George Bland (c. 1758 – 1807) was an Irish stage actor and singer. He was the son of the actor Francis Bland and the actress Grace Phillips and he was the brother of Dorothea Jordan. Abandoning planned studies at Oxford University he appeared as an actor in the provinces, and was on the payroll at Theatre Royal, Drury Lane in London in 1786 but appeared in no known roles. While his sister lobbied the Drury Lane management to give him permanent employment he continued to act in the North of England in Leeds and Liverpool. He was finally hired in 1790 and became a member of the Drury Lane company until 1795, also appearing at the Haymarket in the summer.
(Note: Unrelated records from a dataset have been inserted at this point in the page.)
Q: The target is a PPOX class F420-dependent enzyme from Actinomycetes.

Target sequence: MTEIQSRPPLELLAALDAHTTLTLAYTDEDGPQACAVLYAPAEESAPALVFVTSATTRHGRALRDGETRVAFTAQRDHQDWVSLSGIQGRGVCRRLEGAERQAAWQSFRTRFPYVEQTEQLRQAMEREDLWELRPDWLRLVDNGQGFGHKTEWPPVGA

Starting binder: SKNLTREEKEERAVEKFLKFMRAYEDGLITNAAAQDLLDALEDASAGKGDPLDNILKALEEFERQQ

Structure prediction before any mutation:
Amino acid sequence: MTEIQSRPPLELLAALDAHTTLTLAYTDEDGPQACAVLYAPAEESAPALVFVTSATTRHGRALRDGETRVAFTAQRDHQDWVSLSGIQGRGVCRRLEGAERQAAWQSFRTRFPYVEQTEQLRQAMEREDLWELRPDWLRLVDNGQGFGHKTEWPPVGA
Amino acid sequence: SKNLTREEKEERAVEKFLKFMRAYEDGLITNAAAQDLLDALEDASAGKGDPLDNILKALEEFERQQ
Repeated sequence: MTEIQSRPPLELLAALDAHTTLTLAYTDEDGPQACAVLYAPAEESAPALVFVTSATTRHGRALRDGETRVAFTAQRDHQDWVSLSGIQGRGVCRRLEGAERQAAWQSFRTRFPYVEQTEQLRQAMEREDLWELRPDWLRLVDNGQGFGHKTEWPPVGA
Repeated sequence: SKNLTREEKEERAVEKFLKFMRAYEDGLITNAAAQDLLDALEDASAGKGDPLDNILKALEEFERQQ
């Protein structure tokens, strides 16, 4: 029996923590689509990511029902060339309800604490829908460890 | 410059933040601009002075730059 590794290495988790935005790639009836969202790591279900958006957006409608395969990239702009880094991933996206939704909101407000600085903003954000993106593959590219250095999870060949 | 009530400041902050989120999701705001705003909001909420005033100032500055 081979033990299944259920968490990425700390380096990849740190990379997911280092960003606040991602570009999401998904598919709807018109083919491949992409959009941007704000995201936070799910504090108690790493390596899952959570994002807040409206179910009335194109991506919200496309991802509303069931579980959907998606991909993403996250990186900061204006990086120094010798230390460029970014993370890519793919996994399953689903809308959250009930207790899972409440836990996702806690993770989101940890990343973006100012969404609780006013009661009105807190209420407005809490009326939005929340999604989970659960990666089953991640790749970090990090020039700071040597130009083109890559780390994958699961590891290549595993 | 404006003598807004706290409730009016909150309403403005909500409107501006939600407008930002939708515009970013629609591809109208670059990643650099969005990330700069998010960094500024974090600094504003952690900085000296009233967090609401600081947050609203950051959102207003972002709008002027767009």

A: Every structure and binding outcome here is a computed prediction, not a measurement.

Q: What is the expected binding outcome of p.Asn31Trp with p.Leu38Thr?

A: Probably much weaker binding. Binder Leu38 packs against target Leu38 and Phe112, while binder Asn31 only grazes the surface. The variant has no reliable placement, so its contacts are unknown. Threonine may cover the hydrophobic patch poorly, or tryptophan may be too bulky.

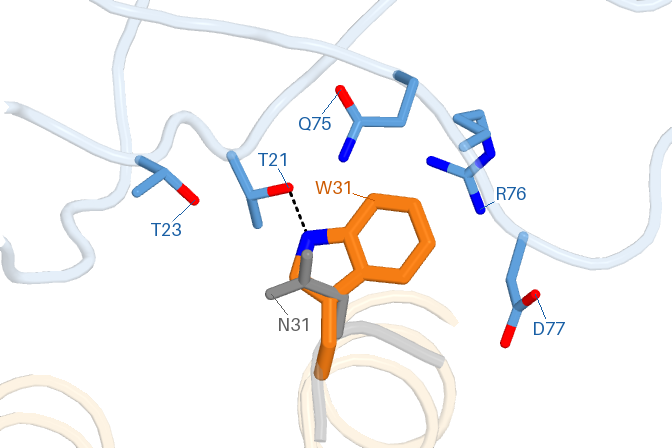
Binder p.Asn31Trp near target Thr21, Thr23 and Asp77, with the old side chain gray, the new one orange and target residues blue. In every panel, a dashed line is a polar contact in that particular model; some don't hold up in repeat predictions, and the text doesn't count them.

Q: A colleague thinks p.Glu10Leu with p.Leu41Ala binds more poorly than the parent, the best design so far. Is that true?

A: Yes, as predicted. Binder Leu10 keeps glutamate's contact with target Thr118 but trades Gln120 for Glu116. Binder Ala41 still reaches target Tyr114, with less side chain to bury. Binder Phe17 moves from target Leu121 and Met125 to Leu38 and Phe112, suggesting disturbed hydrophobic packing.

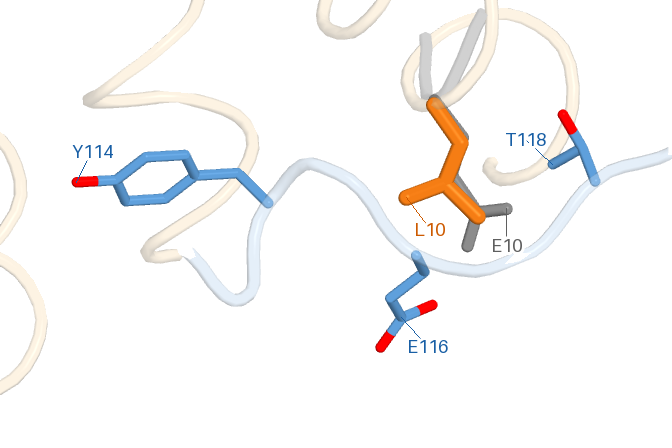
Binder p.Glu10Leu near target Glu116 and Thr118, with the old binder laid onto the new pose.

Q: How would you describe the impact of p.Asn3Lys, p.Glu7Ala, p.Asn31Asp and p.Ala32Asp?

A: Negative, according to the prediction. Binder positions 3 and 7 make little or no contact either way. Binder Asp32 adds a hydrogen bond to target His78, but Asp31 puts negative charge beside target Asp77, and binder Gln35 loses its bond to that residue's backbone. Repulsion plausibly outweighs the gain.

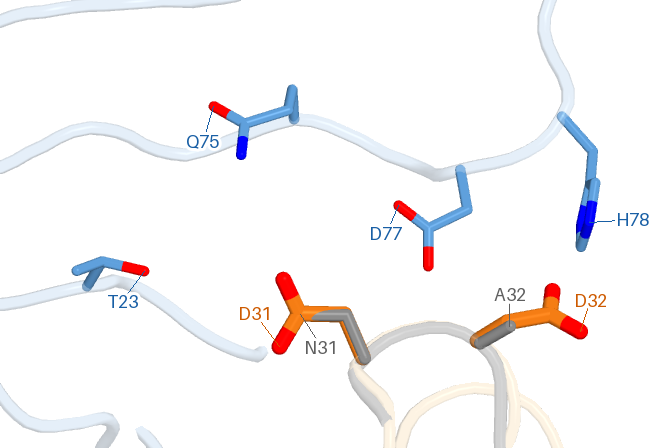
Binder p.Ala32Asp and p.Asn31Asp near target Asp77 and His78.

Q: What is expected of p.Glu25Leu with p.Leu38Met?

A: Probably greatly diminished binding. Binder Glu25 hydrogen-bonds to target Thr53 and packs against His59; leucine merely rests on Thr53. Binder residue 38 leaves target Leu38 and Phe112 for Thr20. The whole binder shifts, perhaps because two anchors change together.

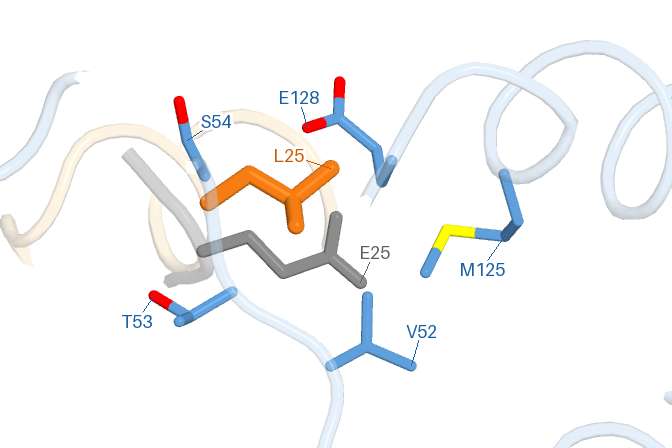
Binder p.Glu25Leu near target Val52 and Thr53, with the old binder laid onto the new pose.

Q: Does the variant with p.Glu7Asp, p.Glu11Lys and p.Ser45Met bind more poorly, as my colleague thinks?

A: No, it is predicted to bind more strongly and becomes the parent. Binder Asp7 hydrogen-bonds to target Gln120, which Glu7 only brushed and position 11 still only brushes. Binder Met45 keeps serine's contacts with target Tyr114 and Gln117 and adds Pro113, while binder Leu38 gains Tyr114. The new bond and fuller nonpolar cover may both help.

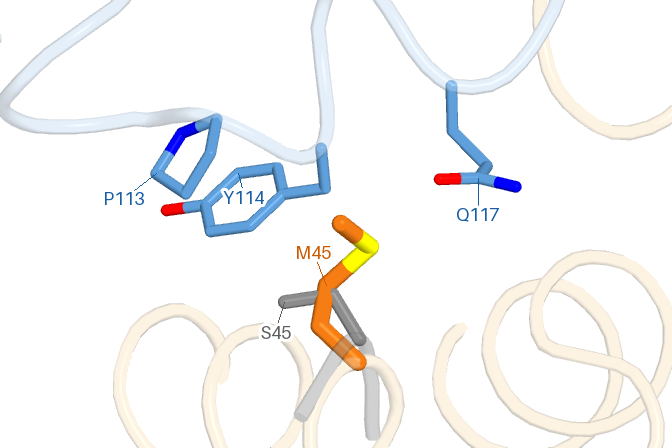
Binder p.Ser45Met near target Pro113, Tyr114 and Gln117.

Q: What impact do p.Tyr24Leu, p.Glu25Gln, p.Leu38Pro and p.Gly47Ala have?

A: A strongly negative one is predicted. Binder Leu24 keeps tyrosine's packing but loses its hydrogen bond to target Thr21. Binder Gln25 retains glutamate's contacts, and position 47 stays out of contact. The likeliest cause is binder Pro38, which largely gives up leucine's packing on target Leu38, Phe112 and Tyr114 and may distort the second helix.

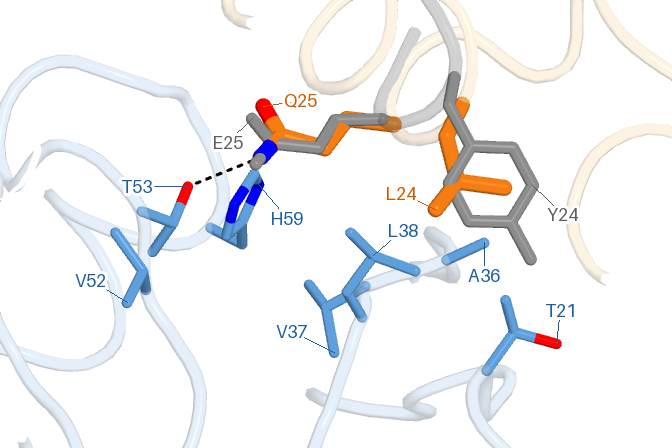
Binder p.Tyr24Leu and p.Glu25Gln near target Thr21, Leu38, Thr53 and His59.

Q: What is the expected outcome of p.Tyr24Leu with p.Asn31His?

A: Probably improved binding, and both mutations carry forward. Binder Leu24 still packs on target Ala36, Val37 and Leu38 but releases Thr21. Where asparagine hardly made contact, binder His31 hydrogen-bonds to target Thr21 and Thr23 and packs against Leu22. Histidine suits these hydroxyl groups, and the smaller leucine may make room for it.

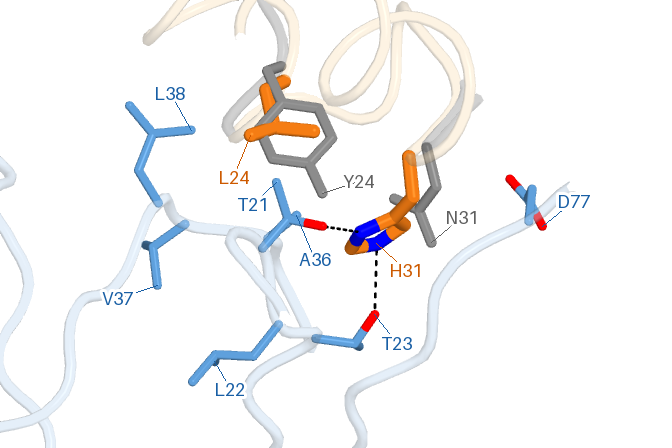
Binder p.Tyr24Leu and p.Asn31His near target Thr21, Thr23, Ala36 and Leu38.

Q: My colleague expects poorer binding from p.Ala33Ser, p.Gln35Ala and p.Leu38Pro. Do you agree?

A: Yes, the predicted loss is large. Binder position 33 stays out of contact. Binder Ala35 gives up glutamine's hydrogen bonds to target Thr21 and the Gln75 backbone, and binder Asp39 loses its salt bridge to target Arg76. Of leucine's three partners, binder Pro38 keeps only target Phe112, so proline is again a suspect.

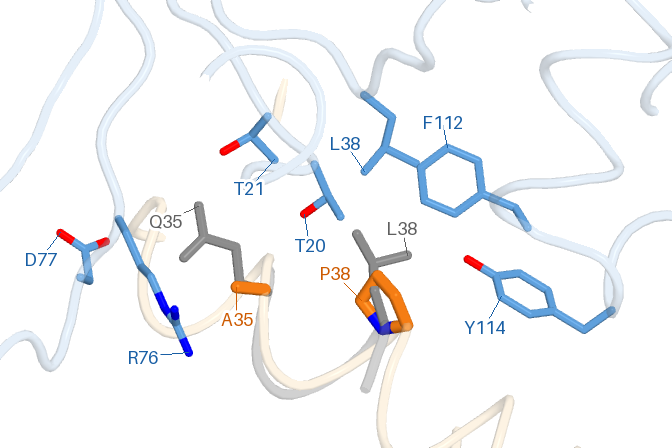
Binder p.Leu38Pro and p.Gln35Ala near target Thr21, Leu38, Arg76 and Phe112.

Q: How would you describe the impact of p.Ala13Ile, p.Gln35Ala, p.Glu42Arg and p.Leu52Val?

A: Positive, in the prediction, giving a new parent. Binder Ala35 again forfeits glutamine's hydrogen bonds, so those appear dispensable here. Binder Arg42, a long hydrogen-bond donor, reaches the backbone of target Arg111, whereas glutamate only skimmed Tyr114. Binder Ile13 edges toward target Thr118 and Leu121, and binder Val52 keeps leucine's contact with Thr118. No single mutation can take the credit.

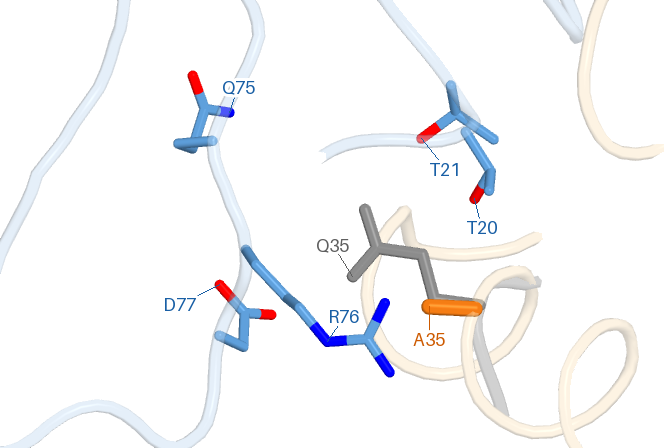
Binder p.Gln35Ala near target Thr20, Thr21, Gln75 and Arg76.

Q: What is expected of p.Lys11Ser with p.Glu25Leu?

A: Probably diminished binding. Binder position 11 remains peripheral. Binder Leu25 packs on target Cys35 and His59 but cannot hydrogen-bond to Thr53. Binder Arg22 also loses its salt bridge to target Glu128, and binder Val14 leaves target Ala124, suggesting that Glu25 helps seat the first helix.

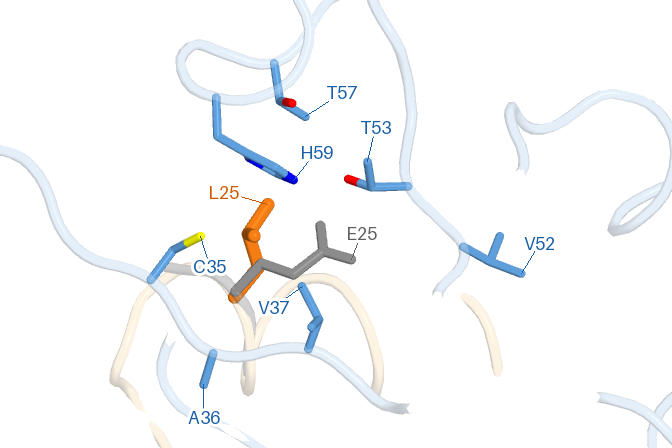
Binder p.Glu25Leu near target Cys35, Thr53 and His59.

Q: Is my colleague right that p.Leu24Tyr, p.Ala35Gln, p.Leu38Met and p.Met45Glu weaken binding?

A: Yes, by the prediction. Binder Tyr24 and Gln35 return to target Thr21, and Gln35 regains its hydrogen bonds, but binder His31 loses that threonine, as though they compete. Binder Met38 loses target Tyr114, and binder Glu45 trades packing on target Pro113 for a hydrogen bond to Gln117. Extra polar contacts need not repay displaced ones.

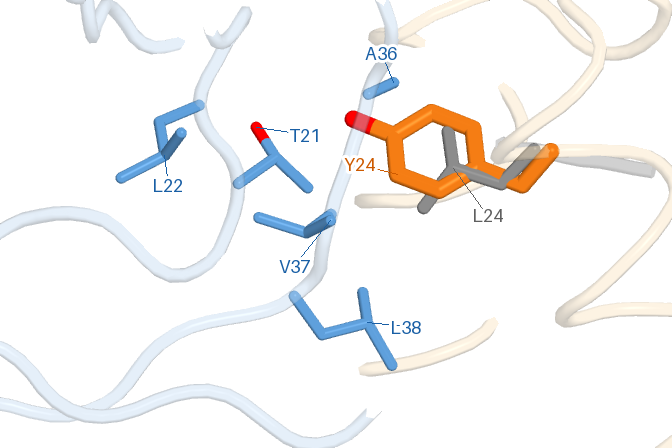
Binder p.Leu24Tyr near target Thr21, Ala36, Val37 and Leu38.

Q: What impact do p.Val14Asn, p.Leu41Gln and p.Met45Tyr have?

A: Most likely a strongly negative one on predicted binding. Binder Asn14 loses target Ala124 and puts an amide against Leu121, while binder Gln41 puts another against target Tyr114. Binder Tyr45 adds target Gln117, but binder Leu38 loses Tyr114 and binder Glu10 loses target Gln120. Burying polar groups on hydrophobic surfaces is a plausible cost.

In 1790 he married the actress Maria Bland. By 1796, however, she was having an open affair with fellow actor Thomas Caulfield, which led to George Bland leaving the London stage. He appeared at the Richmond Theatre and received financial assistance from his sister towards his growing debts. He then accepted an offer to travel to America to act, making his debut at the Park Theatre in New York City in 1802. Although he now acted under the name Wilson this attempt to conceal his identity failed and a lengthy article in the New York Evening Post identified him as the brother of Dorothea Jordan. In America, he received much better reviews than he had in London. During those years Bland also appeared at the Federal Street Theatre in Boston, where he died in 1807.

==Bibliography==
- Highfill, Philip H, Burnim, Kalman A. & Langhans, Edward A. A Biographical Dictionary of Actors, Actresses, Musicians, Dancers, Managers and Other Stage Personnel in London, 1660–1800, Volumes 1–2. SIU Press, 1973.